Publicacao/Comunicacao
Intimação - SENTENÇA
SENTENÇA
INTERESSADO: BANCO SANTANDER (BRASIL) S.A.
INTERESSADO: CELTA ALIMENTOS LTDA SENTENÇA
Intimação - PODER JUDICIÁRIO DO ESTADO DO PIAUÍ Juízo Auxiliar da Comarca de Teresina 09 Praça Edgard Nogueira, s/n, Cabral, TERESINA - PI - CEP: 64000-830 PROCESSO Nº: 0017881-29.2013.8.18.0140 CLASSE: EXECUÇÃO DE TÍTULO EXTRAJUDICIAL (12154) ASSUNTO(S): [Rescisão / Resolução, Cédula de Crédito Bancário]

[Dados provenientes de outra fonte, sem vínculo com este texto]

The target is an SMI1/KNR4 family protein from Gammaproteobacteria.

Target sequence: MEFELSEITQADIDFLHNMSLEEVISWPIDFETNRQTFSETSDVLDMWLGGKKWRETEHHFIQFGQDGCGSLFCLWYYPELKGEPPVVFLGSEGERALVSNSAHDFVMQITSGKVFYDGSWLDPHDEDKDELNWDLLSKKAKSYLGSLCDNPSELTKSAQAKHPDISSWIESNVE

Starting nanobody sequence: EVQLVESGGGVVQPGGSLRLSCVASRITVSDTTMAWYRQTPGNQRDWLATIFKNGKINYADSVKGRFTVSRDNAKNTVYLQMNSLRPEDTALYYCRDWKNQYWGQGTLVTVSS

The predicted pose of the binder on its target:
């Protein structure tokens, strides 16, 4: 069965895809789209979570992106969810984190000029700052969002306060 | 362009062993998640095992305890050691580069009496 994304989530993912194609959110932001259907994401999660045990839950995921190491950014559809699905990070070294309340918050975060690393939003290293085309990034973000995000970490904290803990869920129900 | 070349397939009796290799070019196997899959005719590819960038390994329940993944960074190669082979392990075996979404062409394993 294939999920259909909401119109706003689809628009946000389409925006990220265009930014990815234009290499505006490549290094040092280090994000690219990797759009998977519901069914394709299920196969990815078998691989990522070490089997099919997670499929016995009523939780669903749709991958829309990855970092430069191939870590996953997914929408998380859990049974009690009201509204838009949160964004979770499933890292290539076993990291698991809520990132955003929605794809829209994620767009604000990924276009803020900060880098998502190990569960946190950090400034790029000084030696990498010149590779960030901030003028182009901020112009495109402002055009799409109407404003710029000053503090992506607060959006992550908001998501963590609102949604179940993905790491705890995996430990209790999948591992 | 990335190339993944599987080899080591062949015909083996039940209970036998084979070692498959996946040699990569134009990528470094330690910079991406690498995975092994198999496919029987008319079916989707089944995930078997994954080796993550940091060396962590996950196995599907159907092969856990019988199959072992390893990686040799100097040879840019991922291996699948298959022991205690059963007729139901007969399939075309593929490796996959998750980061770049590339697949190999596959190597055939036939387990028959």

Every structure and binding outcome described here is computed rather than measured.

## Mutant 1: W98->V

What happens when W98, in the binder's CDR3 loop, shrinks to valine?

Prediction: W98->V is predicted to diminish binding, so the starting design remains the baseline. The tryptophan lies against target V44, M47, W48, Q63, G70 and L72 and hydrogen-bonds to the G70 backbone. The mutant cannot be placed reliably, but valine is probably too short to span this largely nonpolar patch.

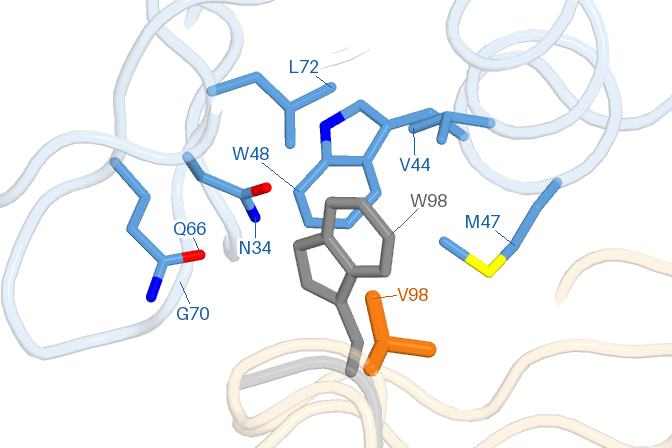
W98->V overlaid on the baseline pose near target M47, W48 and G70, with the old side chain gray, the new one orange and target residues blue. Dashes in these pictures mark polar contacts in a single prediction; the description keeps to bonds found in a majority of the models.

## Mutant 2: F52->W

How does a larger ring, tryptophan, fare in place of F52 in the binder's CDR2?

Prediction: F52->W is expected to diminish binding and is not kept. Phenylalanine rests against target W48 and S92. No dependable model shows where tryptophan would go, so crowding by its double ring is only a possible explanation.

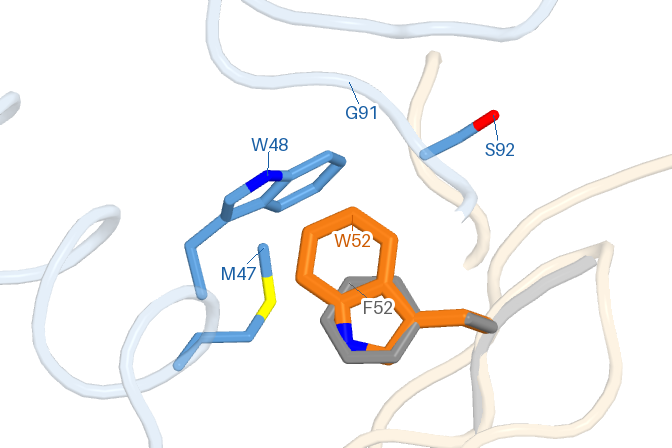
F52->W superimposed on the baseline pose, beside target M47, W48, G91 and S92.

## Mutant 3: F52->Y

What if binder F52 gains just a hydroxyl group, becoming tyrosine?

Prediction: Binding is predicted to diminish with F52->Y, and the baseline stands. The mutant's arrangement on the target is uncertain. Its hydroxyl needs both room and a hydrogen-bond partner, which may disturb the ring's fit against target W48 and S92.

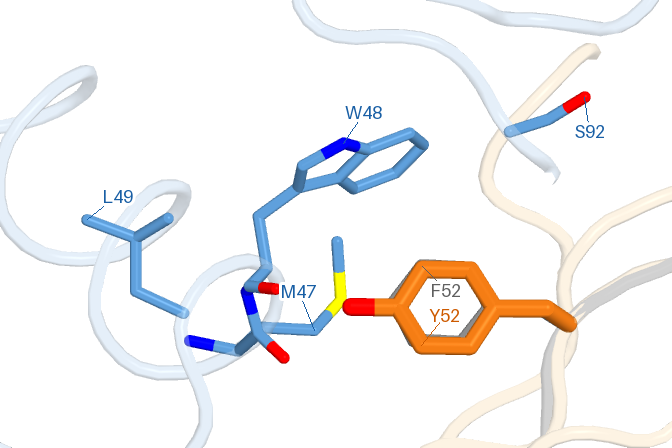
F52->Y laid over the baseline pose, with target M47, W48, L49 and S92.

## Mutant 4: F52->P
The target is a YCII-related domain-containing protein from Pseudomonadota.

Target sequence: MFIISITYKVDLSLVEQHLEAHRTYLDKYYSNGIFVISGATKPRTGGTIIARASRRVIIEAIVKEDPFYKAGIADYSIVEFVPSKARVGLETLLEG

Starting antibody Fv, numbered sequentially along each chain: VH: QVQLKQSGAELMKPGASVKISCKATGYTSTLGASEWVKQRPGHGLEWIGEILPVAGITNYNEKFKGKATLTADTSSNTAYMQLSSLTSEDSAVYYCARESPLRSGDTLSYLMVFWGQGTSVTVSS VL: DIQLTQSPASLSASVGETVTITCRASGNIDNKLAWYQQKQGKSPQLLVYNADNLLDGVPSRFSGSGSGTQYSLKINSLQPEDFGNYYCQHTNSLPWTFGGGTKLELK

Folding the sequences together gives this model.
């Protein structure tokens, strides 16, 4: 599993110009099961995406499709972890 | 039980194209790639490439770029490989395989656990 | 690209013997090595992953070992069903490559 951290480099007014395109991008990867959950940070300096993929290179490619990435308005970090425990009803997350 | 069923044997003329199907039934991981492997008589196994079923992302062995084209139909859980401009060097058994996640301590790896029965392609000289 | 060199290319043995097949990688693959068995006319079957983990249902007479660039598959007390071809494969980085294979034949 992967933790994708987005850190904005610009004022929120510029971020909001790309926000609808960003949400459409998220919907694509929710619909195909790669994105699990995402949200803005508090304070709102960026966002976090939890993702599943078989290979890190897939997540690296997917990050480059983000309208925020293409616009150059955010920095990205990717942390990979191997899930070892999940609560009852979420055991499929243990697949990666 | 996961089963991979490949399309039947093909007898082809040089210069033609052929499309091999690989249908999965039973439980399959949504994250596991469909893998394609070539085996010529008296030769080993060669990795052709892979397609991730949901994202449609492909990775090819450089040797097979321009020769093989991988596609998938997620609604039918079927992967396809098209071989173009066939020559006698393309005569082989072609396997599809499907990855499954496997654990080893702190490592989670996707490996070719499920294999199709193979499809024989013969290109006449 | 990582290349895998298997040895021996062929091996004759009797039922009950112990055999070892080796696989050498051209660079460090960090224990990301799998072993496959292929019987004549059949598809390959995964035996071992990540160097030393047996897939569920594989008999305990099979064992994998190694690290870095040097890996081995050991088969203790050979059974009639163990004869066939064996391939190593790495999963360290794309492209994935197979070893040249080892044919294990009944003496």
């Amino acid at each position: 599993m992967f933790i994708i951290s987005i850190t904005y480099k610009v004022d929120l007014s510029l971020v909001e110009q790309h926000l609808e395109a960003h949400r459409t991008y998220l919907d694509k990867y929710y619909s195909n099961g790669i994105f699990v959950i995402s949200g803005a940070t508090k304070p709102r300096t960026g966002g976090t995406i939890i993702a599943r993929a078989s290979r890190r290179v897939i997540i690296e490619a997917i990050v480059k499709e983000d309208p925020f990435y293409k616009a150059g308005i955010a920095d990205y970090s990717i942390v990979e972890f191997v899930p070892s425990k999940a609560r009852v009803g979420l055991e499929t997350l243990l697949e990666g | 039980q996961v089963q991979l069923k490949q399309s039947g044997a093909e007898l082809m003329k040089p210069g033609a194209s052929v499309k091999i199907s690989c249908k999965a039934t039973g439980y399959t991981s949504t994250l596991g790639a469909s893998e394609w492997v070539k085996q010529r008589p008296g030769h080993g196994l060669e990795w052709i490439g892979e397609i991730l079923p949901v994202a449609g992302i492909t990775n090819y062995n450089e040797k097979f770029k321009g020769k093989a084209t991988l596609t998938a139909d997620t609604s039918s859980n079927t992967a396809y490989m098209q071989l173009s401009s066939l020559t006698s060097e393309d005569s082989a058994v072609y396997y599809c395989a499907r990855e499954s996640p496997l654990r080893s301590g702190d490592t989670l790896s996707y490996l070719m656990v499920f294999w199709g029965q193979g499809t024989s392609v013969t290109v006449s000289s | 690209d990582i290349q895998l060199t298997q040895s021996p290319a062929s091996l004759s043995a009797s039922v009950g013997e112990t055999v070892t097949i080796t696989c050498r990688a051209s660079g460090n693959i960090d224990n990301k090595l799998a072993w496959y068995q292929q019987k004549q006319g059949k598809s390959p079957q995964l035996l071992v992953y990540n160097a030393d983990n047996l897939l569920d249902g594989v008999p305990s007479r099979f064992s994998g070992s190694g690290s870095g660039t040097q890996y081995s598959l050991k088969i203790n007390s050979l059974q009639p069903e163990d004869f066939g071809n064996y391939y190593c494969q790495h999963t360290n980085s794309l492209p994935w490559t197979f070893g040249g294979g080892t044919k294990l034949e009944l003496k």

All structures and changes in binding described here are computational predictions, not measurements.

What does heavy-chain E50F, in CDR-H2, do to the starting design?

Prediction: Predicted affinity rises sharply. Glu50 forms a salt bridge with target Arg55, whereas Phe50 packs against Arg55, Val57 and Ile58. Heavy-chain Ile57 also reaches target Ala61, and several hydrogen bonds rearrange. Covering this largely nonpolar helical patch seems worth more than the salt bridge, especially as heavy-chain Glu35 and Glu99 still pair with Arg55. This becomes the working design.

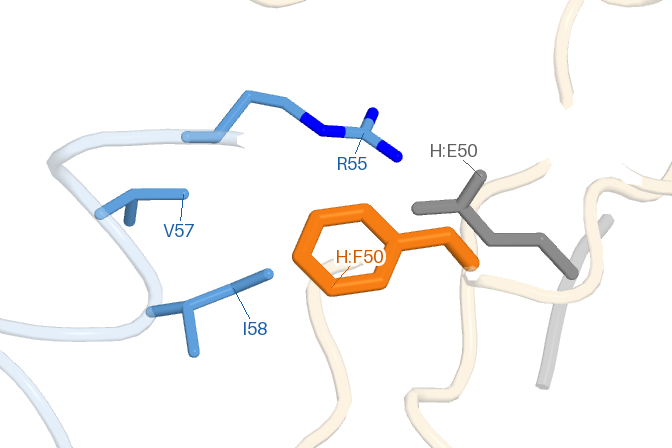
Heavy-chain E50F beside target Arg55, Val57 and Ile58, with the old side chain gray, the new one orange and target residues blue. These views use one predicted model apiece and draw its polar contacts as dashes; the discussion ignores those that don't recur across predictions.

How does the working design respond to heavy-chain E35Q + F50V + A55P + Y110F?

Trata-se de EXECUÇÃO DE TÍTULO EXTRAJUDICIAL movida pelo BANCO SANTANDER (BRASIL) S.A. em face de CELTA ALIMENTOS LTDA, qualificados nos autos. No despacho de ID. 4938897 - pág. 44 foi determinada a citação do executado. O executado foi citado (ID. 4938897 - pág. 63), contudo, deixou de efetuar o pagamento ou opor embargos à execução. Mandado de penhora e avaliação de bens devolvido com informação de que não foram localização bens pertencentes ao executado (ID. 4938897 - pág. 82). Em petição de 17 de outubro de 2016 (ID. 4938897 - pág. 91) o exequente peticionou pela penhora online de ativos do executado. No despacho de ID. 4938897 - pág. 91 foi deferida a penhora que resultou infrutífera. Após alguns atos processuais, foram expedidos diversos mandados de penhora e avaliação de bens devolvidos com cumprimento negativo (ID. 4938897 - pág. 221, 252 e 261). Instada, a parte exequente requereu arresto de bens - ID. 4938897 - pág. 267. No despacho de ID. 6248158 foi determinada penhora online de valores, todavia, não foram localizados saldos em conta do executado (ID. 6622977). A pedido da parte exequente foi realizada busca no sistema INFOJUD, contudo, não foram localizados bens em nome do executado (ID. 13252770). No sistema RENAJUD foram localizados apenas veículos com restrições (ID. 13259315). A parte exequente requereu nova pesquisa no SISBAJUD (ID. 15349964), indeferida (ID. 17349811). A parte exequente opôs embargos de declaração em face da decisão que indeferiu a reiteração do sisbajud. Negado provimento aos embargos (ID. 23600720). Instado, o exequente peticionou por nova pesquisa SISBAJUD (ID. 23067143). A parte executada protocolou petição no ID. 47679785 requerendo a suspensão da demanda em razão da ausência de bens penhoráveis. A parte exequente manifestou-se sobre o requerimento e postulou pela penhora de plano de previdência privada. Manifestação da parte executada informando que não possui qualquer valor aplicado em previdência privada. É o relatório. DECIDO.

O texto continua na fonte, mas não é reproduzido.